Mittlerweile ist er oben auf der Rutsche angekommen und strahlt über’s ganze Gesicht. „Super gemacht“, rufe ich ihm zu. Er lacht und flitzt oben zur anderen Seite des Klettergerüsts. Ich denke „nicht so schnell da oben Rennen, sonst fällst du runter“, sage aber nichts. Stattdessen atme ich tief durch, google, wie weit entfernt die nächste Kinderklinik ist, und schau ihm weiter zu.
Auf der anderen Seite angekommen, möchte mein Sohn nun die hohe Leiter runter klettern. Meinem Vorsatz folgend lächle ich ihn bestärkend an und erinnere ihn, dass er am besten rückwärts runter klettert. Er schafft es bis fast ganz unten. Auf der vorletzten Sprosse lässt er sich ablenken, tritt ins Leere, fällt die letzte Stufe runter und plumpst auf seinen Popo. Ich helfe ihm hoch, ihn auf und sage fröhlich „Yaaay, fast bis unten geschafft.“ Mein Sohn freut sich ehrlich. „Nochmal!“ ruft er begeistert, befreit sich aus meinen Armen, rennt wieder zur Rutsche und beginnt erneut hochzulaufen. Ich bewundere seinen Optimismus und sein Durchhaltevermögen.

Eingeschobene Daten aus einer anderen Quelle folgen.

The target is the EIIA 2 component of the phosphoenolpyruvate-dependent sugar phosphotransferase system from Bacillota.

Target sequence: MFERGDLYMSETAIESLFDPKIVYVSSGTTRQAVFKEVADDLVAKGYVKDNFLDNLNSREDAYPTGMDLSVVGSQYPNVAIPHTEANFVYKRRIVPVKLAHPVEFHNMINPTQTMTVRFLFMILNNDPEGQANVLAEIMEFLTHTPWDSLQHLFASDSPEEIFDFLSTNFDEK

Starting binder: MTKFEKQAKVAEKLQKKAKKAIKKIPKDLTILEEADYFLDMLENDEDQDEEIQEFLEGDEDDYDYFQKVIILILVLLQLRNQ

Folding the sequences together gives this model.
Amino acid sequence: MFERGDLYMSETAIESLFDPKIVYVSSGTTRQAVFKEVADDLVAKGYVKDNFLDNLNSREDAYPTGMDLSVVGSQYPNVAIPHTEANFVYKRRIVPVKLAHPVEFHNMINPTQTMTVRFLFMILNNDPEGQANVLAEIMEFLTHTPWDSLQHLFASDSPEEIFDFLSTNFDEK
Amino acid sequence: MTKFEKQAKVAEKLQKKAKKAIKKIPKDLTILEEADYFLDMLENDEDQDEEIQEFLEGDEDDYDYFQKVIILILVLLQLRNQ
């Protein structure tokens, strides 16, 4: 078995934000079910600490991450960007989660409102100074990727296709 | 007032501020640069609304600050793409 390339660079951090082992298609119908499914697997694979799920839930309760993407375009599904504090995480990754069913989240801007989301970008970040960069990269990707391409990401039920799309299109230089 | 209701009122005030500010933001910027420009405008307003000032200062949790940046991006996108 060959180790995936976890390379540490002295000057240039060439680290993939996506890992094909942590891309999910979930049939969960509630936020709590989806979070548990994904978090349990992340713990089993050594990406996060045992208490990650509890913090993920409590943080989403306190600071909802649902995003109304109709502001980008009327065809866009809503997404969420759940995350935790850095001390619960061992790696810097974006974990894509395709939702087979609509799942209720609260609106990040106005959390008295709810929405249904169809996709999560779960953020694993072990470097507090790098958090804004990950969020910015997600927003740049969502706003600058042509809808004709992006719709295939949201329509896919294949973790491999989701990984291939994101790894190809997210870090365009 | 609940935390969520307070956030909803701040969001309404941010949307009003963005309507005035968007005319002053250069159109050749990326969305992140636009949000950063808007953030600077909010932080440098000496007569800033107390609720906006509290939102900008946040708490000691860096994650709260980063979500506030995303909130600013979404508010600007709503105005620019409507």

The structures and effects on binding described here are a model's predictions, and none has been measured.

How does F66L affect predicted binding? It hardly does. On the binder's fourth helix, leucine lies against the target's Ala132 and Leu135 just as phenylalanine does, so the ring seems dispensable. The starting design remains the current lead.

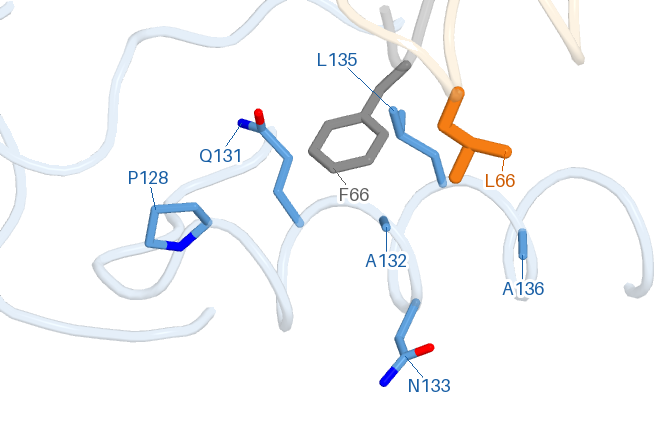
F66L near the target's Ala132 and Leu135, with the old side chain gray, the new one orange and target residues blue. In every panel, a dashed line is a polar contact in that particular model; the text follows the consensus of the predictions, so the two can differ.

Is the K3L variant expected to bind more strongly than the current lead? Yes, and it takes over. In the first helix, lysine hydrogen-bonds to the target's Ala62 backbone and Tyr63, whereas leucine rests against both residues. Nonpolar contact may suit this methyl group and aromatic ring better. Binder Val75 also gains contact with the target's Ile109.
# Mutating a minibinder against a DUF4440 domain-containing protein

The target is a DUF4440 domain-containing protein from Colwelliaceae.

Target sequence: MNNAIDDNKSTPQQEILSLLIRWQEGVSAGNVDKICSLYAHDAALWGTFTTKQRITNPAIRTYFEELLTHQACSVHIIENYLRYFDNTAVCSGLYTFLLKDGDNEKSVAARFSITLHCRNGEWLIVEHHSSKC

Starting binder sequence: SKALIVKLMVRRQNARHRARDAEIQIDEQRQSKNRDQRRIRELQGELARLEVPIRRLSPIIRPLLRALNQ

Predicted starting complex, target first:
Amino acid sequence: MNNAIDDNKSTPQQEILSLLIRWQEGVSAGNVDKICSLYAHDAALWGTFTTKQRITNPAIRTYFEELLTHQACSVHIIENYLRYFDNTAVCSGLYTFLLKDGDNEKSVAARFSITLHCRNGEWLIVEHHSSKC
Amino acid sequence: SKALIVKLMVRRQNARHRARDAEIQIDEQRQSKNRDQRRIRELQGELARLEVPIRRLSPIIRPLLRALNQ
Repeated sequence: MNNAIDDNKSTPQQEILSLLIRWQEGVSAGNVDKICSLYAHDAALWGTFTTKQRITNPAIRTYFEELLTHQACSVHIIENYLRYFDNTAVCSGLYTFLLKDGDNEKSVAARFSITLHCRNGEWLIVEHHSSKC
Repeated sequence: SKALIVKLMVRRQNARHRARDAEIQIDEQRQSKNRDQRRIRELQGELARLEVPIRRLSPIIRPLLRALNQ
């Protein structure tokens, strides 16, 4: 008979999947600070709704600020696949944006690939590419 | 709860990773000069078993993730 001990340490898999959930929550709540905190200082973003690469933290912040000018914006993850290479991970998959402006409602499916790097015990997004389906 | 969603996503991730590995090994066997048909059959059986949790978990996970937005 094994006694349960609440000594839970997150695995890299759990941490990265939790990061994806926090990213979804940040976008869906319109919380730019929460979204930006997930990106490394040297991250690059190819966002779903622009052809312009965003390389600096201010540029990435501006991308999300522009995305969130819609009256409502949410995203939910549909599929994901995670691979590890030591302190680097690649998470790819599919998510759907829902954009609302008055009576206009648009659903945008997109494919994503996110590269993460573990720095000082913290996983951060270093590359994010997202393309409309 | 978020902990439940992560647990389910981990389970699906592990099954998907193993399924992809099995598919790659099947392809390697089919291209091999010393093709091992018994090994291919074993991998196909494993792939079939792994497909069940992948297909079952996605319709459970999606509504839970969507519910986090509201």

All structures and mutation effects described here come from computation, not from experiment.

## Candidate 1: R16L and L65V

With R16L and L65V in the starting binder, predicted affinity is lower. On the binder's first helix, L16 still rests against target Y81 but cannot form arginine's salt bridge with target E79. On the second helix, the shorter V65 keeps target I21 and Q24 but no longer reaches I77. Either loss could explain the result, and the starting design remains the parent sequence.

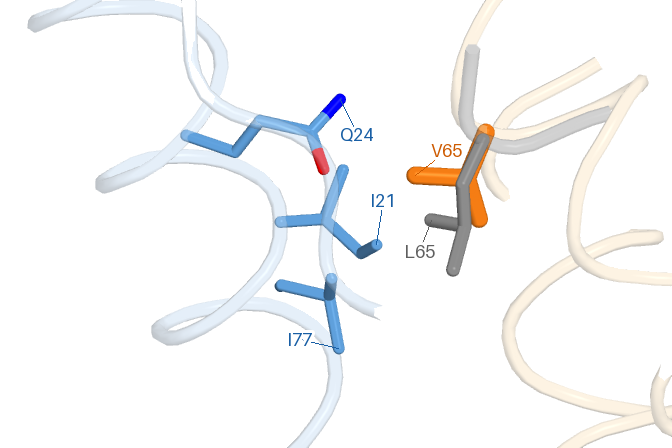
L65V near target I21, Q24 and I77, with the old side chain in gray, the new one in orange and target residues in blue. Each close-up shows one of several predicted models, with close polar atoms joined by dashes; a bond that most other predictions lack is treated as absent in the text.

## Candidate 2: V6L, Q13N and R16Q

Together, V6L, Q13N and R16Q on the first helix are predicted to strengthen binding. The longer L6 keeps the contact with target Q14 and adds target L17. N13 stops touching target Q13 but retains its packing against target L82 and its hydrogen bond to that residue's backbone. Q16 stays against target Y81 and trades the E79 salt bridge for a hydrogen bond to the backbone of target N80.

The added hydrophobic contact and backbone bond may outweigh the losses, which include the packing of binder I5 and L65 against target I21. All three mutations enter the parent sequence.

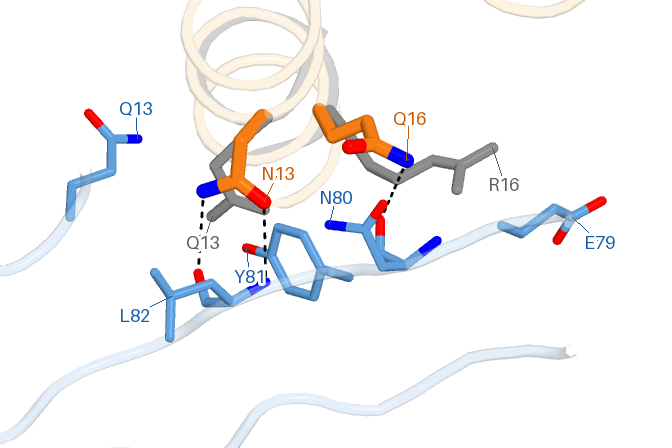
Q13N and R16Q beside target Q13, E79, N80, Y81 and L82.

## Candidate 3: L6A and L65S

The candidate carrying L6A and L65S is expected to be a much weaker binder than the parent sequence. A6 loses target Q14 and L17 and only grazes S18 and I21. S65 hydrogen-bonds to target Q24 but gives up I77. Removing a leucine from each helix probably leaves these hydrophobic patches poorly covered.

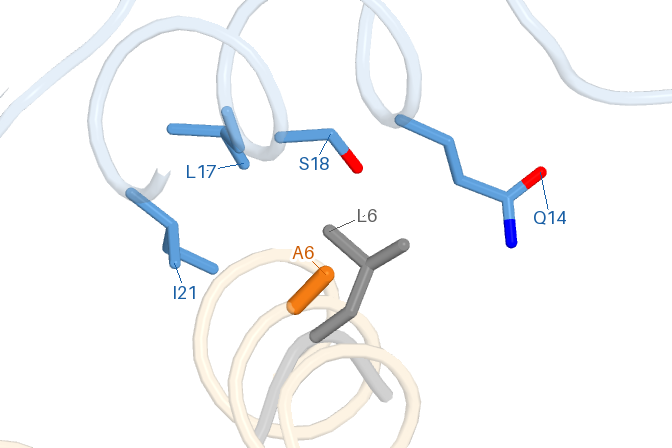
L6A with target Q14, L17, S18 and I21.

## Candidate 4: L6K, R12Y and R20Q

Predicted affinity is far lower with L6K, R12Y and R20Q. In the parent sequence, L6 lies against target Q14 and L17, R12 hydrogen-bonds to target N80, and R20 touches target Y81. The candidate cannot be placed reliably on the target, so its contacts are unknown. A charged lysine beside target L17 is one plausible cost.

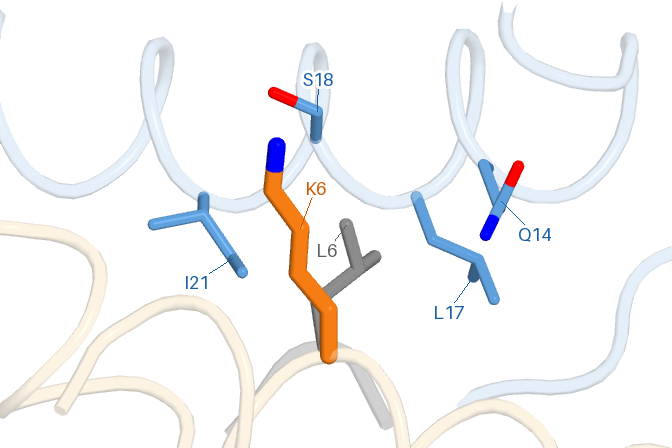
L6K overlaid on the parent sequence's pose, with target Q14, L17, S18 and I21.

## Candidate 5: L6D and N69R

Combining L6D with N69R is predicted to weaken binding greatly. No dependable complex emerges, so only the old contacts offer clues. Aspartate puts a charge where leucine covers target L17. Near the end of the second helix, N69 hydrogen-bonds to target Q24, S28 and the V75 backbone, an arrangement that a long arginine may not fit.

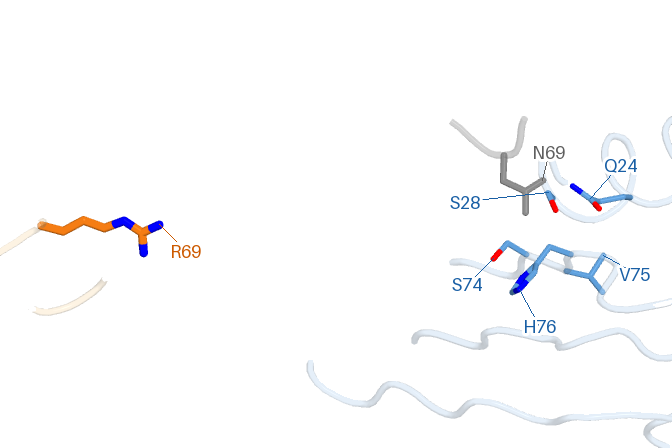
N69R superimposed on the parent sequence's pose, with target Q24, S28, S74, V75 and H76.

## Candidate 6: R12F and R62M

„Oh, ganz schön hoch…dass er sich das traut“, ertönt eine freundliche Stimme neben mir. Ich lächele die Frau an „Ja, er kann das“, antworte ich. Und es fühlt sich gut an, das zu sagen. Innerlich klopfe ich mir kurz auf die Schulter.
Als wir abends vom Spielplatz zurück zu Hause gemütlich alle zusammen Pizza bzw. im Falle des Babys Brei essen, erzählt mein Sohn dem Papa ganz stolz, was er alles auf dem Spielplatz gemacht hat. Ich berichte ebenfalls stolz, dass ich meinen Vorsatz, nicht mehr ständig „pass auf“ und co zu sagen, für den restlichen Tag erfolgreich durchgezogen hab.
Als wir mit dem Essen fertig sind, trägt jeder von uns, das Baby ausgenommen, seinen Teller rüber zur Spülmaschine. Als ich sehe, wie mein Sohn seinen Teller immer schräger hält und sich die Pizza-Reste darauf langsam aber sicher in Bewegung setzen, passiert es: „Pass auf, dein Teller!“ entfährt es mir, ehe ich mich zurückhalten kann. Mist, jetzt habe ich es doch noch gesagt. Mein Freund lacht und neckt mich „Fast hättest du es geschafft…fast“.
An vielen Tagen hätte ich mich jetzt über mich selbst geärgert. Dass ich es nicht geschafft habe, diesen kleinen Vorsatz für einen Tag durchzuziehen. Aber stattdessen strecke ich meinem Freund ganz erwachsen die Zunge raus und denke „so what“, ich versuche es Morgen einfach nochmal. Baby Steps.